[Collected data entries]
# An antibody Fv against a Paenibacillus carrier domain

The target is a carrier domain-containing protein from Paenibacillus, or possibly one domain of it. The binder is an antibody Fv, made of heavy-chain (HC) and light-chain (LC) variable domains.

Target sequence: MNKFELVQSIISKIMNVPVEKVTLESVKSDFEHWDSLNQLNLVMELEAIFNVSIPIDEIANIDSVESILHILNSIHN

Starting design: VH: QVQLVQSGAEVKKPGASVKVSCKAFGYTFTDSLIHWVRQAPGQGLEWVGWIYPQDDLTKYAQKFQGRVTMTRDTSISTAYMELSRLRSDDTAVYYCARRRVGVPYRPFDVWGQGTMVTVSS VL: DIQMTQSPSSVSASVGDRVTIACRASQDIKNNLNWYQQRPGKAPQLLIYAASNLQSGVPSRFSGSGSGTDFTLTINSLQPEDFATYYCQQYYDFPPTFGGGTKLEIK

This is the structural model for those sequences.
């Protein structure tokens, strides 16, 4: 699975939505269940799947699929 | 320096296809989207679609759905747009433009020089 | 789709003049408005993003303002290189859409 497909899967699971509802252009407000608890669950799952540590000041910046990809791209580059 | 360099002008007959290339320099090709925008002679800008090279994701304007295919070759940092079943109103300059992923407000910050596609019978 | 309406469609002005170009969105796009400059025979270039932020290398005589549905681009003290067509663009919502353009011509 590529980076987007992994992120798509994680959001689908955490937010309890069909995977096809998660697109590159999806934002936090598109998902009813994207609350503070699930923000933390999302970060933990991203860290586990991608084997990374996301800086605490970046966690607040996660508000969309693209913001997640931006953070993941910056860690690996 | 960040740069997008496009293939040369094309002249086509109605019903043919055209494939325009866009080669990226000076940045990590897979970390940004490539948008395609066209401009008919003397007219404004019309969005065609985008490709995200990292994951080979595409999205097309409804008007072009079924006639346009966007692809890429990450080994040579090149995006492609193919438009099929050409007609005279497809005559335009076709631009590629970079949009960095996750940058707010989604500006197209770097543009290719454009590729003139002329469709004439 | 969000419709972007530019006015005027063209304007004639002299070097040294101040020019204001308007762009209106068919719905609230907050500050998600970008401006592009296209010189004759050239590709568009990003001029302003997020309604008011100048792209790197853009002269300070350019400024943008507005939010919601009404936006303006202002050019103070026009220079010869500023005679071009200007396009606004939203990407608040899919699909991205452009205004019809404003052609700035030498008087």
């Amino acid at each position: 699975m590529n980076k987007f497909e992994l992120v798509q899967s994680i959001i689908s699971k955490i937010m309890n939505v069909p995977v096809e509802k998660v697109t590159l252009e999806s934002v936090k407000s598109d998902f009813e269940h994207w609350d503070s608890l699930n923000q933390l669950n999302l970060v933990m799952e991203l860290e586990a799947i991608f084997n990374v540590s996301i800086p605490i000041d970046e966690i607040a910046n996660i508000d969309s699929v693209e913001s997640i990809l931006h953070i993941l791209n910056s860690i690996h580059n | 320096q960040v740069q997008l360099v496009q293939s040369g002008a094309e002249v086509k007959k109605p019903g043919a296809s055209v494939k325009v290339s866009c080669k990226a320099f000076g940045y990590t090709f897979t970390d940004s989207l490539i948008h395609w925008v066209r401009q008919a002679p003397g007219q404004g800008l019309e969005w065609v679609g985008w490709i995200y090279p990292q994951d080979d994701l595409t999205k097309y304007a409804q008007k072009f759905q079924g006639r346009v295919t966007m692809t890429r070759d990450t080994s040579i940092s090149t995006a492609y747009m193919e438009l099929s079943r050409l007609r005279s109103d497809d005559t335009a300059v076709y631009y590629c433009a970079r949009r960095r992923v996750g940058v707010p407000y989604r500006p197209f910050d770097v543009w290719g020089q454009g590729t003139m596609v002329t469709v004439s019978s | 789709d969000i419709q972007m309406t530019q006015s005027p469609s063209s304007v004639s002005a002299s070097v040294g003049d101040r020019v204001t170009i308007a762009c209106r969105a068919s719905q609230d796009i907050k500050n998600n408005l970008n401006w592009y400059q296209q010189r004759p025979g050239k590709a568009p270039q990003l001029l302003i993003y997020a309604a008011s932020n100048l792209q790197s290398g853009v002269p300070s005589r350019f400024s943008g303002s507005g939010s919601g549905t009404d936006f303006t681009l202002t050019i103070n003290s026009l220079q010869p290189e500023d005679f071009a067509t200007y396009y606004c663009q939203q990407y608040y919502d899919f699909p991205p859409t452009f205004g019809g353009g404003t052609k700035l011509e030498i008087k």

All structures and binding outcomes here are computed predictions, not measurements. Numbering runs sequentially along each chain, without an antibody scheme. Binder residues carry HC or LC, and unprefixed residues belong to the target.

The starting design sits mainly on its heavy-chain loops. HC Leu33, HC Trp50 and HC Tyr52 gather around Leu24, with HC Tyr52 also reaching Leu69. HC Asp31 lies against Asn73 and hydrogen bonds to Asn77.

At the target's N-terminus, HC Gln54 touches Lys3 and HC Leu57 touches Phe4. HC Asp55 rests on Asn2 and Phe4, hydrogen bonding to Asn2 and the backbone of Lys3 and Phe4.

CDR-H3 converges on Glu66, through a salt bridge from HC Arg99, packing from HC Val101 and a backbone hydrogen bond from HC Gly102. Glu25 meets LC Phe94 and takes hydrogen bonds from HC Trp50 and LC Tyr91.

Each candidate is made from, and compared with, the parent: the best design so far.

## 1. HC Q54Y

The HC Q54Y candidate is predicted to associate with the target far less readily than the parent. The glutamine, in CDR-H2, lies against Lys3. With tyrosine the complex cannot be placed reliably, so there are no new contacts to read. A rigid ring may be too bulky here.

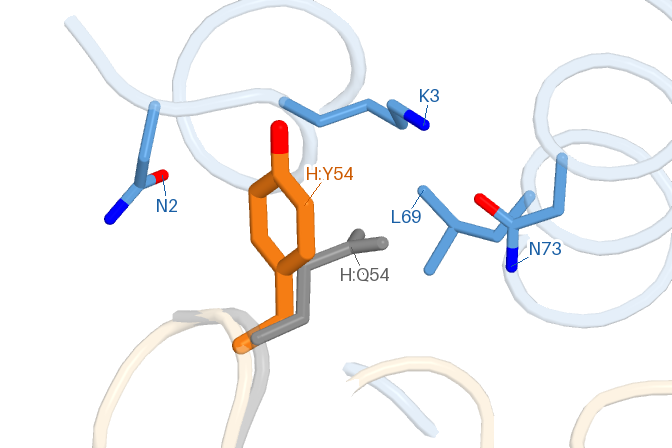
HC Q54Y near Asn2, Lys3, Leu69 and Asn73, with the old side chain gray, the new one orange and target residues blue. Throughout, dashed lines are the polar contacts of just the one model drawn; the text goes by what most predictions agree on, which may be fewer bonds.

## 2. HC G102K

> YOUR TASK:
Set down, exactly as they appear, the lines above from the first one to the line that holds "This is the", both included, please, and no others.

> RESPONSE BOX:
# An antibody Fv against a Paenibacillus carrier domain

The target is a carrier domain-containing protein from Paenibacillus, or possibly one domain of it. The binder is an antibody Fv, made of heavy-chain (HC) and light-chain (LC) variable domains.

Target sequence: MNKFELVQSIISKIMNVPVEKVTLESVKSDFEHWDSLNQLNLVMELEAIFNVSIPIDEIANIDSVESILHILNSIHN

Starting design: VH: QVQLVQSGAEVKKPGASVKVSCKAFGYTFTDSLIHWVRQAPGQGLEWVGWIYPQDDLTKYAQKFQGRVTMTRDTSISTAYMELSRLRSDDTAVYYCARRRVGVPYRPFDVWGQGTMVTVSS VL: DIQMTQSPSSVSASVGDRVTIACRASQDIKNNLNWYQQRPGKAPQLLIYAASNLQSGVPSRFSGSGSGTDFTLTINSLQPEDFATYYCQQYYDFPPTFGGGTKLEIK

This is the structural model for those sequences.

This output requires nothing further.